Especially the higher level specialization skills (3-5) are to be ignored in your first year(s) unless you’ve really found the one thing you enjoy doing and want to dedicate all your SP to that one activity.
A much more fun start is to train a bunch of different activities so you can mine, explore, fight and try a lot more things pretty well instead of having perfect skills to do a single thing. ‘Perfect’ skills are overrated.
As a couple of others above me have mentioned, I don’t see efficiency in the traditional sense in EVE related to skill training, but rather isk per unit of time. Although one can think of effiiciency in terms of skill training, but then, it would translate to SP gained per unit of time. In which case you would need to start using accelerators, implants, and remapping in order to max out your efficiency. It’s more relevant in the first years in the game, when you’re very limited in what you can fly and how you can fit your ships. But once past a certain SP threshold, it will no longer be a concern.
As far as ISK efficiency in the game (i.e. ISK gained per unit of time) i never cared for it. That is not what EVE is about to me. I do PLEX my accounts, but luckily I’m comfortable enough not to have to hustle for it. The most important thing is that you enjoy what you do. If you enjoy an activity that doesn’t bring in a lot of ISK as opposed to another activity that would bring in much more but is unenjoyable, I will always advise you to engage in the former.
Okay, wow. That’s a lot of really well-presented info. Thank you very much.
I think the point about the 14% of skillpoints to Level IV is crucial. That stat casts a whole different perspective on switching back and forth training IIs, IIIs, and IVs, making the apparent “time lost” negligible. Planning and training skills kind of plays like a city builder: gotta work on my industrial and commercial zones, now I need to add green spaces and fix public transit, and as you go the options expand. I think I have an understanding now. I’m glad I asked.

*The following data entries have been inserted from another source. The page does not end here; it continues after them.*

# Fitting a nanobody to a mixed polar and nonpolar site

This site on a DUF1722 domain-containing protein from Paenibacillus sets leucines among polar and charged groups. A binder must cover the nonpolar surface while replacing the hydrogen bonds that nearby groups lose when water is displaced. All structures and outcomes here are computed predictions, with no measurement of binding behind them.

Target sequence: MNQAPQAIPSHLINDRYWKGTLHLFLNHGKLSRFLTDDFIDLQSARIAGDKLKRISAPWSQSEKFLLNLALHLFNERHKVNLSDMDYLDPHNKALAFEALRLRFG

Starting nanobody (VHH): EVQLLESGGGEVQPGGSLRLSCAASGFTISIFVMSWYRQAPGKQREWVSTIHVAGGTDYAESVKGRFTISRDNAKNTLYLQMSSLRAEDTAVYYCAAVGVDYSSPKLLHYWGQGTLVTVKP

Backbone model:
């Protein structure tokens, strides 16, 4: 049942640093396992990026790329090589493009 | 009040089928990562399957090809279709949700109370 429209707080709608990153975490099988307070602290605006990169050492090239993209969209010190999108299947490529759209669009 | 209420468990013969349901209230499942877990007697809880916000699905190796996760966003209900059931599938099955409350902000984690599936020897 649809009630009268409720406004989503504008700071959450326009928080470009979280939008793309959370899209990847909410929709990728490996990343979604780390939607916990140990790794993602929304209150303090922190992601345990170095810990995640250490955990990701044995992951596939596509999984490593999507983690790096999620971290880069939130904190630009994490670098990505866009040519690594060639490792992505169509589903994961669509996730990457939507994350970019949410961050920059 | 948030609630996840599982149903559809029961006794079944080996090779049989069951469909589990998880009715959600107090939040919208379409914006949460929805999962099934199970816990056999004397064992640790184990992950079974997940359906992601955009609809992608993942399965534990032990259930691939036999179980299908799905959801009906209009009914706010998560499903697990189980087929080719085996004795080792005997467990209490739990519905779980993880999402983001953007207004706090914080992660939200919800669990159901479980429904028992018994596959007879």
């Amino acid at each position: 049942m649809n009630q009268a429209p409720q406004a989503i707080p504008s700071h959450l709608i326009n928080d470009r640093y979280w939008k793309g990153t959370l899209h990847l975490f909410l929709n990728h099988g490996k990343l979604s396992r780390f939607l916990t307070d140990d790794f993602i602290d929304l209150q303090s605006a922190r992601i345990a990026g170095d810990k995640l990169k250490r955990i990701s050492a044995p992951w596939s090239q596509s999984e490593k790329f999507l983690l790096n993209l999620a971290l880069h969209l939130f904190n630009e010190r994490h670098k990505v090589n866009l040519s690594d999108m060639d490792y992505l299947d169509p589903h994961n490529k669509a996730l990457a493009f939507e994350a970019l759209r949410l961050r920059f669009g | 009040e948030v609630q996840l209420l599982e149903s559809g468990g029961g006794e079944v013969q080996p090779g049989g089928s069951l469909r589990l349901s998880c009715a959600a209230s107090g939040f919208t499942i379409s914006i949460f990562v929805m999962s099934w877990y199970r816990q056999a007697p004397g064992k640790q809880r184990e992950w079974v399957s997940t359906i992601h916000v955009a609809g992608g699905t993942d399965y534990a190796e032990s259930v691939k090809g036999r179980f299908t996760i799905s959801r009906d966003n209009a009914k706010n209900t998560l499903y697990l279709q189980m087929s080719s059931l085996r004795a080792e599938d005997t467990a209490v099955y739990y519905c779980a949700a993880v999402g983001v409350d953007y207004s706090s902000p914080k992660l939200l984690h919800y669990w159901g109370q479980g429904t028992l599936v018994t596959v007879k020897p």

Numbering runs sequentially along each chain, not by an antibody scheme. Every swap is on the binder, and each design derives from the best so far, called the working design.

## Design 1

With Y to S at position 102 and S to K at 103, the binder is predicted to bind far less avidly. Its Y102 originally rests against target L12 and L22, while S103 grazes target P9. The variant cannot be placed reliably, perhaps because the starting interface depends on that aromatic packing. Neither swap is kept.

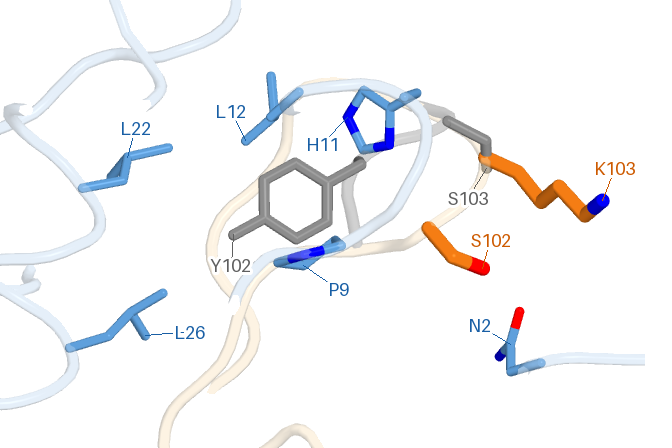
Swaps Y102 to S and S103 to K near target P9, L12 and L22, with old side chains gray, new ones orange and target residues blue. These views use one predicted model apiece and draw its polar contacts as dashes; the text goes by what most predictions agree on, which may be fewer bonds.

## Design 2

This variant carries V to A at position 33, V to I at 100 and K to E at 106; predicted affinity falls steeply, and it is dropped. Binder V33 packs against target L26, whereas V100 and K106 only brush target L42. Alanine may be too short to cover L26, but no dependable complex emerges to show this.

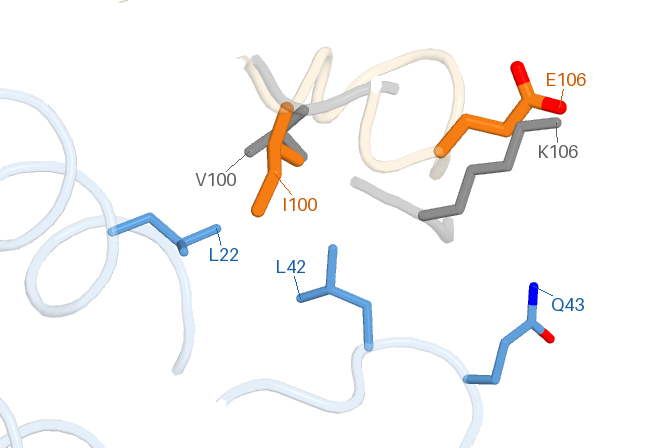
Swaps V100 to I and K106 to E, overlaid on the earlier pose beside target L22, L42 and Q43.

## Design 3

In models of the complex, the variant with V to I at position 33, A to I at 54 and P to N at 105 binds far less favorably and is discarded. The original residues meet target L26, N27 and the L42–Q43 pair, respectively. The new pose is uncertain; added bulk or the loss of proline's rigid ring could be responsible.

@Hatch_Nasty thank you for the links, I am reading up now on wormholes and combat anomalies @Syzygium thank you for the encouraging words, I am looking at the corp window for options @Arthur_Aihaken thank you for helping me be patient, I will leave the “efficiency” for later when I’m training Vs @Gerard_Amatin thank you for sharing this experience, I will put it to use as I try things out @Meridan_Night thank you for this point of view with respect to time, I think it will keep me from fretting about “progress”
I find most of the skill training here to be very inadequate. They do open avenues to use ships and equipment. However the best skill rating you will get is 5% per level on a 5 level skill, giving you a min-max of 5% to 25%. Getting the skill will cost everyone (alpha or omega) time. The omegas get it the time reduced by 50%, but many of those 5th level skills can be a month to learn. This is where they tell you to buy omega to train faster, buy augments to train faster, or just buy skill injectors to train instantly. You could spend hundreds of dollars on one character speed training them with injectors and still end up with bad skills.
So when my friend John brought me here, I set up the training they suggested for one month. I didn’t even play for that first month. Much later when my 3 alphas hit the 5 million cap on AFK training, I stopped paying attention to my skill set. Every so often, when I have accumulated a lot of skill points, I spend them were I see fit. Any day I play, I get 10,000 SP on my daily without even trying. These events also help out.
I notice you bio here asks, is this a game or a space job simulator. It is only a job, if you make it one. Find something to have fun and as long as you can find the fun, it is a game.